Look at the entries below and restate word for word the lines from the first through the one that has "Predicted starting complex, target".

[Start of section]

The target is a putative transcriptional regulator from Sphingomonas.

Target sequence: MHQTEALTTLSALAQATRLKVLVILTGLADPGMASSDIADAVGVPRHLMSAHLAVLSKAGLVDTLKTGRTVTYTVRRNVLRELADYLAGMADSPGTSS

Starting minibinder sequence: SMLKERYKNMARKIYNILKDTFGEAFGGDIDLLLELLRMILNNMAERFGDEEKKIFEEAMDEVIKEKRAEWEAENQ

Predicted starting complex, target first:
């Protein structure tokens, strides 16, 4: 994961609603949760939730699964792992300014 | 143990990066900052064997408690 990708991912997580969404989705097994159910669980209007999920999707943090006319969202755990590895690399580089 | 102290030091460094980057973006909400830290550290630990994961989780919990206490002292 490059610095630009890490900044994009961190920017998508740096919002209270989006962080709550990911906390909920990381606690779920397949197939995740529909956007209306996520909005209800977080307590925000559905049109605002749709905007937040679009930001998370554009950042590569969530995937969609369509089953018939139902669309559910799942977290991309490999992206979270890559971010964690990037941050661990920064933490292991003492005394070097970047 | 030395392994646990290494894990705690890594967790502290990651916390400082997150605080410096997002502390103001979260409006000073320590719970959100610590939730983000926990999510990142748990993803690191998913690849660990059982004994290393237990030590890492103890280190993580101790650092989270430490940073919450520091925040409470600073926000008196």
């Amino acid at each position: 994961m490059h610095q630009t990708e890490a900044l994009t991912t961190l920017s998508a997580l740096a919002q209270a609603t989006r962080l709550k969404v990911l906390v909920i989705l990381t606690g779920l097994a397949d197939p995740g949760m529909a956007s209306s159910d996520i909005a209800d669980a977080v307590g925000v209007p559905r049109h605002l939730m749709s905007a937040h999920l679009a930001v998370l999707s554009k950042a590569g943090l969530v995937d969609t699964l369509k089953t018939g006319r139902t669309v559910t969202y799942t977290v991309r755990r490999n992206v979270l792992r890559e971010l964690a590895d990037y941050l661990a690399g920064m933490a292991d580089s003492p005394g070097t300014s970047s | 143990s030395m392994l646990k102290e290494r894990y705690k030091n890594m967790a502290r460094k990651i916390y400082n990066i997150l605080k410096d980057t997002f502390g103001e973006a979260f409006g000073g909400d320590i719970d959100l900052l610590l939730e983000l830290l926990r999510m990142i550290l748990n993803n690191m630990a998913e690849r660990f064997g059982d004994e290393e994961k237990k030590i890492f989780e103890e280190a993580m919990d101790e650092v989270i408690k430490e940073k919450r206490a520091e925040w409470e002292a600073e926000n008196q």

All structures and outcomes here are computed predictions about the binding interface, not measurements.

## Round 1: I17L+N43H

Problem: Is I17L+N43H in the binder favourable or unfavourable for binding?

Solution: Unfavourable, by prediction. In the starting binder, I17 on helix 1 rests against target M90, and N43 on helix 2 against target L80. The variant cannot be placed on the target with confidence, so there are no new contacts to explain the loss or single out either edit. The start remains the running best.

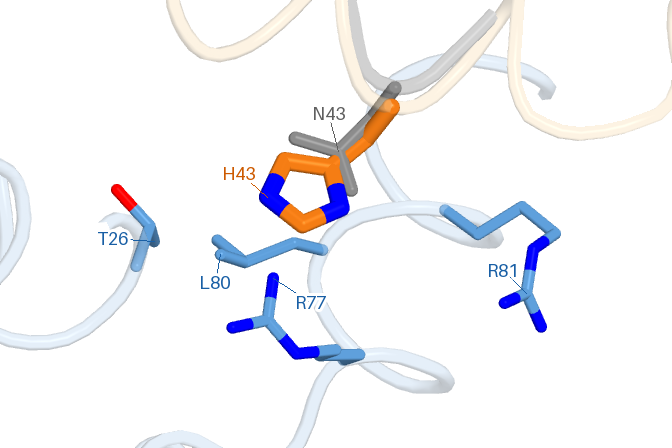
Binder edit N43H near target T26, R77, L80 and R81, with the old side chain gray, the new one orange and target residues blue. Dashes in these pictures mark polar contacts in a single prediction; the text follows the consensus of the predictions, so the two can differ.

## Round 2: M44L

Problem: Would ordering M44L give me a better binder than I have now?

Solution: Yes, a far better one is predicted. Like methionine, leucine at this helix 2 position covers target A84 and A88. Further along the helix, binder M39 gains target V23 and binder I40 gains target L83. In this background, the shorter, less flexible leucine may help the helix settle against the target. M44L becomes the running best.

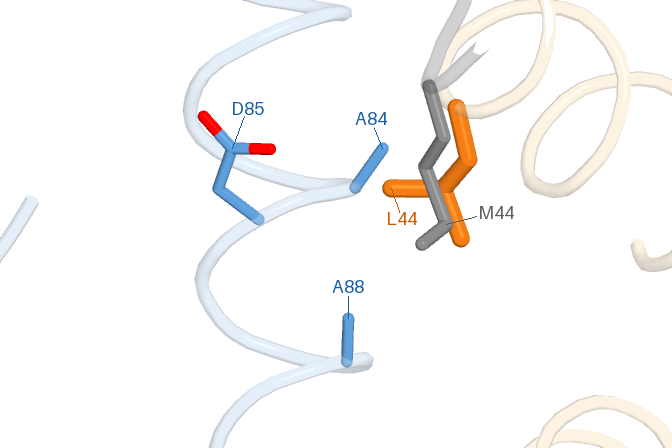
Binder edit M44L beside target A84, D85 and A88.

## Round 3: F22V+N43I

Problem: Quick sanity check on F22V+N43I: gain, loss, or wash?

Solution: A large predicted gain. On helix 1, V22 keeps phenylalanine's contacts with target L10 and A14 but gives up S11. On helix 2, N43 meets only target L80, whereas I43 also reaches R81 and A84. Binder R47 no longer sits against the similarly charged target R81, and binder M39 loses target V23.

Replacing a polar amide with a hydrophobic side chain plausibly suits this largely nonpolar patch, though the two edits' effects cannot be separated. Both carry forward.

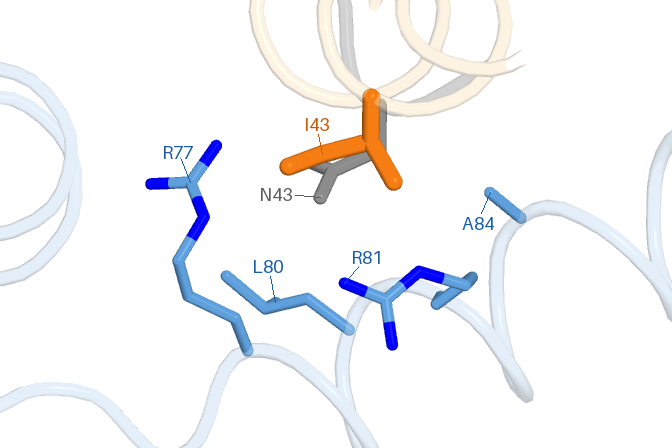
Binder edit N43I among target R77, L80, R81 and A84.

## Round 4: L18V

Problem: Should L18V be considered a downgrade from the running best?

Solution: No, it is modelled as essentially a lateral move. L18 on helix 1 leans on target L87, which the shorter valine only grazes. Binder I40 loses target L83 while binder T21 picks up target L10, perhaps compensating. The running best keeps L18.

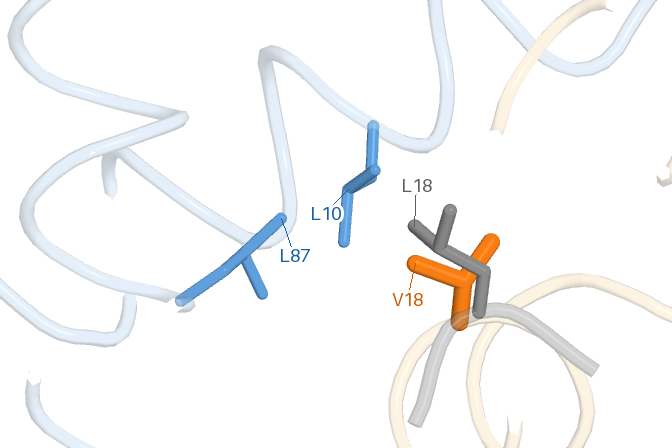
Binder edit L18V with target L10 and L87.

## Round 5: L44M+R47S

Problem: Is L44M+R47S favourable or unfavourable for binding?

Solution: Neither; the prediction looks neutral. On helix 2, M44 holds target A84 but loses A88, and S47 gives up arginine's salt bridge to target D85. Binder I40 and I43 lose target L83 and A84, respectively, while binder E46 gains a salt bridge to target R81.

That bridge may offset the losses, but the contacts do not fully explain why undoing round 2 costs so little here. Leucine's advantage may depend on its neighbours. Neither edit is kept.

[End of section]

Your solution:
The target is a putative transcriptional regulator from Sphingomonas.

Target sequence: MHQTEALTTLSALAQATRLKVLVILTGLADPGMASSDIADAVGVPRHLMSAHLAVLSKAGLVDTLKTGRTVTYTVRRNVLRELADYLAGMADSPGTSS

Starting minibinder sequence: SMLKERYKNMARKIYNILKDTFGEAFGGDIDLLLELLRMILNNMAERFGDEEKKIFEEAMDEVIKEKRAEWEAENQ

Predicted starting complex, target first:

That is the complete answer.